An ephemeron is a data structure that solves two related problems in garbage collected systems. On the one hand, an ephemeron provides a notification when some object is about to be collected. On the other hand, an ephemeron allows data to be associated with some object without creating a reference to that object that will prevent the object from being collected. An ephemeron is a key-value pair, where the key is the object that the ephemeron guards, notifying the system when that object is collectable, and the value can be any data associated with the object such as a property list, and which may be empty. Since the elements of the property list may refer back to the key, they may prevent collection of that key. But the ephemeron is treated specially by the garbage collector. The value field is not traced until the key is found to be reachable from the system roots other than through ephemeron keys. The set of ephemerons whose keys are only reachable from ephemeron keys are then holding onto keys that are ready to be collected; these objects are not reachable from the roots except through ephemerons. When the garbage collector detects such a set, the ephemerons are queued for notification and their keys and values are traced. Hence ephemerons both detect objects that are ready for collection and break the cycles that can prevent objects from being collected.
In computer science, finalization occurs when a garbage collector (GC) informs an application that an object is "almost collectable". It is used to help an application maintain its invariants. Weak references may be used by a garbage collector to determine the objects that are almost collectable. Seen both as key-value pairs, the main difference between weak references and an ephemerons is the way the garbage collector treats them. For weak references, the garbage collector always follows the value in the key-value pair. For ephemerons, instead, the garbage collector doesn't follow the value but queues the ephemeron for further observation at a second stage: after the first tracing phase is done, it runs through the queue looking at each ephemeron and if its key was seen, then it follows its value. This subtle difference impacts in graphs with some kinds of cycles, where weak pairs do not describe correctly that an object ought to be "almost collectable". For example, consider a key-value pair with weak references where the key is an object and the value is a set of properties attached to the object. It is expected that when the object is ready to be collected, the properties will also go away. But if the value, possibly transitively, maps to its own key (the object), then the object will never be collected. If an ephemeron was used instead, the value wouldn't have been followed unless the object was proved alive, solving the cycle. Ephemerons are similar to weak pairs, but an object in an ephemeron's key field may be classed as "almost collectable" even if it is reachable from the ephemeron's value fields.[1]
An ephemeron is an object which refers strongly to its contents as long as the ephemeron's key is not garbage collected, and weakly from then on.
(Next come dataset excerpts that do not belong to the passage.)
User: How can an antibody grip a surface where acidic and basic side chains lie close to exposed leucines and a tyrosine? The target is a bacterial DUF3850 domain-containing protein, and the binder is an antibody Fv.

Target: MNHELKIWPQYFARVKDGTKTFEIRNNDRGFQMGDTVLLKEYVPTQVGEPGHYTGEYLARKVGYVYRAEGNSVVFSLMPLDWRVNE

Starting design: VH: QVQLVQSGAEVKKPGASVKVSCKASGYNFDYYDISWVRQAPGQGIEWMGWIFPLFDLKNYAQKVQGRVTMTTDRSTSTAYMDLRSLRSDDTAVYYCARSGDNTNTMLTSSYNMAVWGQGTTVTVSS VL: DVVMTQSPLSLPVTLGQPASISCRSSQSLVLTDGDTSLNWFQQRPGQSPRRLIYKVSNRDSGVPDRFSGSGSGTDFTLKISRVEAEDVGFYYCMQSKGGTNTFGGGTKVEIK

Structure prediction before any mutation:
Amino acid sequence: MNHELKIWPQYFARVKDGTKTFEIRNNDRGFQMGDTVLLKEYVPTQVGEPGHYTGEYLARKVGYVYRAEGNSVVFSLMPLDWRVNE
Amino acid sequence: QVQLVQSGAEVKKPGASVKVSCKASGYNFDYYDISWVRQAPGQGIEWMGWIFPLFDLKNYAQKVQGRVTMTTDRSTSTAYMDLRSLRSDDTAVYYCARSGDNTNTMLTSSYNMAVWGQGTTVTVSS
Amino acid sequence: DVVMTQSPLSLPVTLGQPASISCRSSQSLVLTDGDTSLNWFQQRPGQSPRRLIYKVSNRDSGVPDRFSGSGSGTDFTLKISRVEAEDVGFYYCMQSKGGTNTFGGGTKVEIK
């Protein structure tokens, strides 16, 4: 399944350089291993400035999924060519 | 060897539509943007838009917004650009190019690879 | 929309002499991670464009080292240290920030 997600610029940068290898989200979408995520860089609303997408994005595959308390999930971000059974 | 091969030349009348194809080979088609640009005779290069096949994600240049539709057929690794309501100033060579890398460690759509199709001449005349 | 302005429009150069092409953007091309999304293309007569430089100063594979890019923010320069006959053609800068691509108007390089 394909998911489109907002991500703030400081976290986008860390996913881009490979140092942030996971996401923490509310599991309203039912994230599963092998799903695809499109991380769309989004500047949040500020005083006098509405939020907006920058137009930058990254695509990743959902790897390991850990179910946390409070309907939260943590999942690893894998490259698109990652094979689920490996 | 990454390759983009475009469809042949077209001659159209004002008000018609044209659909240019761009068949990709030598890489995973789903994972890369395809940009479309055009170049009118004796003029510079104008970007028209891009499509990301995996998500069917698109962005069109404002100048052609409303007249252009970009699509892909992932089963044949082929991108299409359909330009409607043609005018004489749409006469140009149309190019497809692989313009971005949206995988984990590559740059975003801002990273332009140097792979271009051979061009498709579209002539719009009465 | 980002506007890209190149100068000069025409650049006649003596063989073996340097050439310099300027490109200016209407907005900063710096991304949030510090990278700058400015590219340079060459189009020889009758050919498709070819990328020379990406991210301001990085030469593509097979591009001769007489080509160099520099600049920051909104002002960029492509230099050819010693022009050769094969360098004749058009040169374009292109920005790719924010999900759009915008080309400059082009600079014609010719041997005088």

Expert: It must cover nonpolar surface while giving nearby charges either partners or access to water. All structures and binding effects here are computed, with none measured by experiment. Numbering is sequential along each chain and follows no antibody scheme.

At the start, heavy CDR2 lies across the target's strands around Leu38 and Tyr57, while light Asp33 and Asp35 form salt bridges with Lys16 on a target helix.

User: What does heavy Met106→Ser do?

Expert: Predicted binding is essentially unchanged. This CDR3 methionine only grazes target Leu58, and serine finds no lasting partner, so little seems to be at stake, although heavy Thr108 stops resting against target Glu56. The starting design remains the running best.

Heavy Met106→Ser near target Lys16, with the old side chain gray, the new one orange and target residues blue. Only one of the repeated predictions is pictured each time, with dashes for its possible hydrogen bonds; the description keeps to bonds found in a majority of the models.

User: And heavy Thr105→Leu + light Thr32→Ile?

Ephemerons solve a problem which is commonly found when trying to "attach" properties to objects by using a registry. When some property should be attached to an object, the property should (in terms of GC behavior) typically have the life-time that an instance variable of this object would have. However, this is complicated by having an external association between the object and its property such as:
property --------- registry --------- association --------- object
Here, the registry (a third party) will hold onto the association itself which would require manual removal from the registry (instead of automated garbage collection). While this problem can always be solved in any given concrete situation by using one of the various weak association types, choosing the 'right' kind of association depends on a variety of factors some of which can change dynamically.
Ephemerons solve this problem by defining that the 'contents' (value) of an ephemeron will be held strongly until the key is known to be garbage collected. From then on, the contents of the ephemeron will be held weakly. Therefore, the contents of an ephemeron can become eligible for garbage collection if and only if the key is garbage collectable which is the exact behavior which we would observe for an instance variable of the object.
Ephemerons were first invented by George Bosworth while he worked at Digitalk.[1] They were used as the finalization mechanism in Visual Smalltalk Enterprise. Today ephemerons are available in most Smalltalk dialects as well as many other languages with automatic garbage collection.
Several dialects of Smalltalk include ephemerons as built-in features or as additional packages. For example, GNU Smalltalk[2] and Squeak.[3]
Lua does not contain a separate ephemeron construct, but its table data structures may be set to holds its keys, values, or both in a weak fashion. If the keys are held weakly, but values are held strongly, the table will act like an ephemeron. Lua 5.4 also introduces metatable behavior that helps to construct ephemeron-like data structures.[4]
Languages such as C#, F#, and VB.NET, as of .NET Framework 4.0, have support in the ConditionalWeakTable class.[5] The underlying ephemeron mechanism (DependentHandle) used to be private until .NET 6.
An implementation of an OCaml ephemeron type was presented in 2014[6] and added to the standard library in release 4.03.[7]
The Racket dialect of Lisp has support for ephemerons in its runtime system. There, ephemerons are used in combination with weak mappings to allow the garbage collector to free key-value pairs even if the value holds a reference to a key.[8]
A SRFI (Scheme Request for Implementation) defines an API for Ephemerons for the Scheme language.[9] However, not all Scheme implementations support all SRFIs.